4/ la définition d’un programme d’actions pour l'aménagement d'ouvrages de franchissement. Depuis la fin de cette étude, peu d’actions se sont réalisées faute d’animation. Conscients de cet état de fait, l’Institution du fleuve Charente et ses partenaires ont décidé en 2007 de relancer une dynamique pour la restauration des poissons migrateurs sur le territoire.

La dynamique initiée en 2007 et le rapprochement des différents acteurs ont abouti à la création d’une cellule d’animation dont le fonctionnement en 2008 a permis de faire reconnaître le bassin de la Charente comme une entité de gestion à part entière. Cette animation se base sur la concertation des acteurs locaux et régionaux, techniques et financiers. Elle a été créée afin d'organiser les besoins et attentes de chacun à l’échelle du bassin. A terme, elle regroupera toutes les informations utiles pour la bonne compréhension de l'évolution des espèces et permettra le partage des connaissances via des outils de communications pertinents. Un tableau de bord des poissons migrateurs permettra dès 2010 de suivre les résultats des actions engagées. Il s’agira d’un outil d’aide à la décision qui a déjà fait ses preuves sur d’autres bassins versants. Un programme pluriannuel (2009-2011) qui vise l’ensemble des espèces de poissons migrateurs présents sur le bassin a été rédigé et proposé aux partenaires.
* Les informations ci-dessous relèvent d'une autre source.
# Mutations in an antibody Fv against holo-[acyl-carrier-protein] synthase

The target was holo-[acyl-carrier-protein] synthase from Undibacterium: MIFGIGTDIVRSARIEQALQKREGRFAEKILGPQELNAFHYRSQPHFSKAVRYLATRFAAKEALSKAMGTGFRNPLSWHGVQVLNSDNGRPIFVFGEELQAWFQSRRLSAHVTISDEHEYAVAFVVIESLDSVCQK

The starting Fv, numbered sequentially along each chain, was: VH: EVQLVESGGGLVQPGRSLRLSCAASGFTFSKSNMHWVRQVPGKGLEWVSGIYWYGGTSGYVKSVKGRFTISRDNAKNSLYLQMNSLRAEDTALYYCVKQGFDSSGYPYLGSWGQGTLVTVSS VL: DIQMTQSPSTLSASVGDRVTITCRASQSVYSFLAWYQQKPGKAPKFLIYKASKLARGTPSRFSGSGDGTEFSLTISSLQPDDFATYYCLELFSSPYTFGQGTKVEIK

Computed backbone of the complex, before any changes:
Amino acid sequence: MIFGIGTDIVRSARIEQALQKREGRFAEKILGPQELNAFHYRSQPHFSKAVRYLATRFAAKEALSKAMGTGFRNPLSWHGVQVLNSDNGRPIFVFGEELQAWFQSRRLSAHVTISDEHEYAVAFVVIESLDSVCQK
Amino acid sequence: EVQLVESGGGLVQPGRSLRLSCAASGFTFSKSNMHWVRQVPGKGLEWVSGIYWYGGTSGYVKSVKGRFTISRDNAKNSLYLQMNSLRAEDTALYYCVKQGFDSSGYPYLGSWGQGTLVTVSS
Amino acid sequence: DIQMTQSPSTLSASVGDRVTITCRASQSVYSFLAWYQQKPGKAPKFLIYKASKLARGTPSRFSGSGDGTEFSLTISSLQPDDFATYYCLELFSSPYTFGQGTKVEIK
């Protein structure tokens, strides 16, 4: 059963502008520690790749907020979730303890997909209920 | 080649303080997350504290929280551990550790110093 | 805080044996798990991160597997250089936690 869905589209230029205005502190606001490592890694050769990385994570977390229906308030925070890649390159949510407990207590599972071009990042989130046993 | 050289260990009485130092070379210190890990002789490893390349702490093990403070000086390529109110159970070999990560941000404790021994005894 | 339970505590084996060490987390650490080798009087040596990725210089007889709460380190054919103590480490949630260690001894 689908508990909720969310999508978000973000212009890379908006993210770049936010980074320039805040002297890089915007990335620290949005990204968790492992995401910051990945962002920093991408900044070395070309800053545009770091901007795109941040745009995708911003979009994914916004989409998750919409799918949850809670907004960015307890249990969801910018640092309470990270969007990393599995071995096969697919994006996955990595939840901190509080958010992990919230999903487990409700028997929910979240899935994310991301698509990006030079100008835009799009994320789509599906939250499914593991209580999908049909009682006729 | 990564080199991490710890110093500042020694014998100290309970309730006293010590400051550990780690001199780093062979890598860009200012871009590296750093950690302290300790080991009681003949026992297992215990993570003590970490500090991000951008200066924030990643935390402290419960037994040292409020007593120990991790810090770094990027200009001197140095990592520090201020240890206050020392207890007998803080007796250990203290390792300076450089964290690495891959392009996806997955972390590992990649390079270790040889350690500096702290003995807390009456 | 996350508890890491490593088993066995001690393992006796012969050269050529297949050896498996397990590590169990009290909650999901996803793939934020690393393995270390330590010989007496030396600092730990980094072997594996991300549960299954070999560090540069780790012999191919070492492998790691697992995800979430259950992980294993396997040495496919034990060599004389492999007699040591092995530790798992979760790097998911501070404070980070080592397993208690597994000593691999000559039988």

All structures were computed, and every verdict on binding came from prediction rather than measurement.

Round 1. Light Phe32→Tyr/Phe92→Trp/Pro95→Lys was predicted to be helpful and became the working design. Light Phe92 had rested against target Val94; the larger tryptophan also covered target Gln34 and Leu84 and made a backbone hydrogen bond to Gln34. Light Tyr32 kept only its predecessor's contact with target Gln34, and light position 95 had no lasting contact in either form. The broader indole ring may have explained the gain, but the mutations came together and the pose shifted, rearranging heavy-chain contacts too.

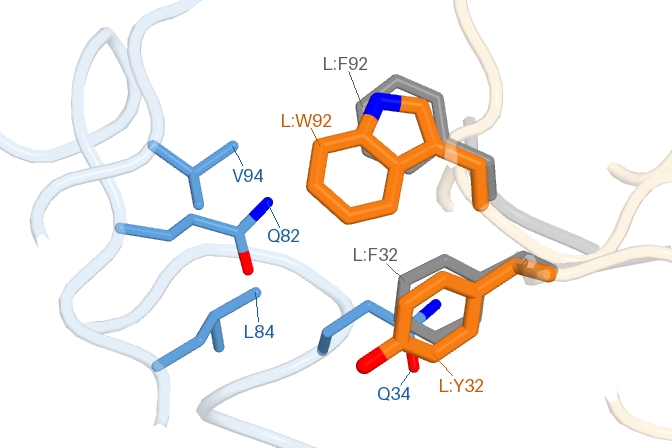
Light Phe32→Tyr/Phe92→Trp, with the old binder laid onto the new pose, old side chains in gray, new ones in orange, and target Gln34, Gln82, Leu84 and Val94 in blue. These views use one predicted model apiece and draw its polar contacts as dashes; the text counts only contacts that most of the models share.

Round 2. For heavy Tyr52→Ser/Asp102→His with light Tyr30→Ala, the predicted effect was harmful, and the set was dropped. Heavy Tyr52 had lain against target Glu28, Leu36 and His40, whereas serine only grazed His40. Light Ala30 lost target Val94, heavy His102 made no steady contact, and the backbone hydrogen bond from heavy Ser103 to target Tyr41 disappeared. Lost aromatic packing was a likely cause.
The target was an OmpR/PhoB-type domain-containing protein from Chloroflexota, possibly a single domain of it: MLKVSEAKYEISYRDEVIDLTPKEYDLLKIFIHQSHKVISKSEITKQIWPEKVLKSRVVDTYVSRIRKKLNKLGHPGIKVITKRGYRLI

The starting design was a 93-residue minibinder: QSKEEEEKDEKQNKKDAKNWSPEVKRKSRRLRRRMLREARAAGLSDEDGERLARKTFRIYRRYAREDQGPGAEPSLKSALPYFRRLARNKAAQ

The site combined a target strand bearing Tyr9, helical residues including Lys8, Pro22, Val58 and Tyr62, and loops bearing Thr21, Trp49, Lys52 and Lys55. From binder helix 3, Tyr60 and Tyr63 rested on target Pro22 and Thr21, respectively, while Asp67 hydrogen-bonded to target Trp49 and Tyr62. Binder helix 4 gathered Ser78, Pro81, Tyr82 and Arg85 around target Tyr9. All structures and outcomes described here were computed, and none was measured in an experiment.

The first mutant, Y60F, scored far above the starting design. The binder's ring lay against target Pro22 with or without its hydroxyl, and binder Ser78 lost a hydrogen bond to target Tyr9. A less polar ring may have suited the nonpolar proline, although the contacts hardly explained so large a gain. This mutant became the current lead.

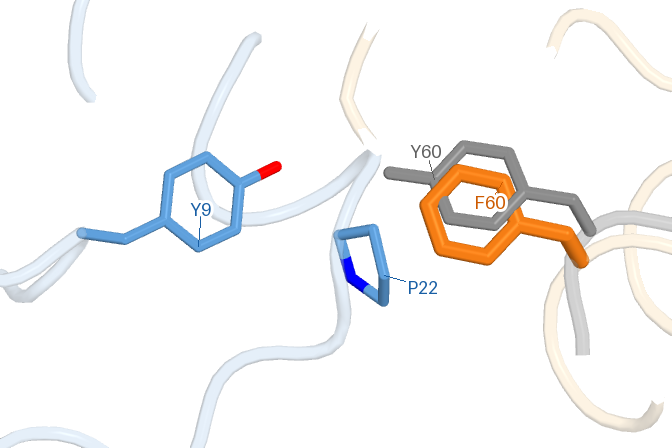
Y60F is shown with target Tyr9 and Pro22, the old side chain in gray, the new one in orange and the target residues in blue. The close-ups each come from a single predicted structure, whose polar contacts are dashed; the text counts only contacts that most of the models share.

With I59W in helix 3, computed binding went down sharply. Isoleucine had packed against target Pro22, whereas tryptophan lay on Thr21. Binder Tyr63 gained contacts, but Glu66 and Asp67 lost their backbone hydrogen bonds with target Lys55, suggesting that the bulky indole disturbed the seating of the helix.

Il s’articule autour de 3 grandes thématiques : la continuité écologique, la connaissance de l’état des populations et des actions de communication afin de sensibiliser et d’intégrer l’ensemble des acteurs dans la sauvegarde des poissons grands migrateurs.

 

* PLAGEPOMI et COGEPOMI : Le PLAn de GEstion des Poissons Migrateurs a été révisé et validé par le COmité de GEstion des POissons MIgrateurs (COGEPOMI) du bassin Garonne Dordogne Charente Seudre et Leyre en juin 2008. Il propose à partir de l’état des lieux des différentes espèces, les grandes actions des 5 prochaines années pour la sauvegarde des populations de poissons migrateurs.

** SDAGE : Le Schéma Directeur d’Aménagement et de Gestion des Eaux a été institué par la loi sur l'eau de 1992. Il s’agit d’un outil de planification de la politique de l'eau associant tous les acteurs du bassin.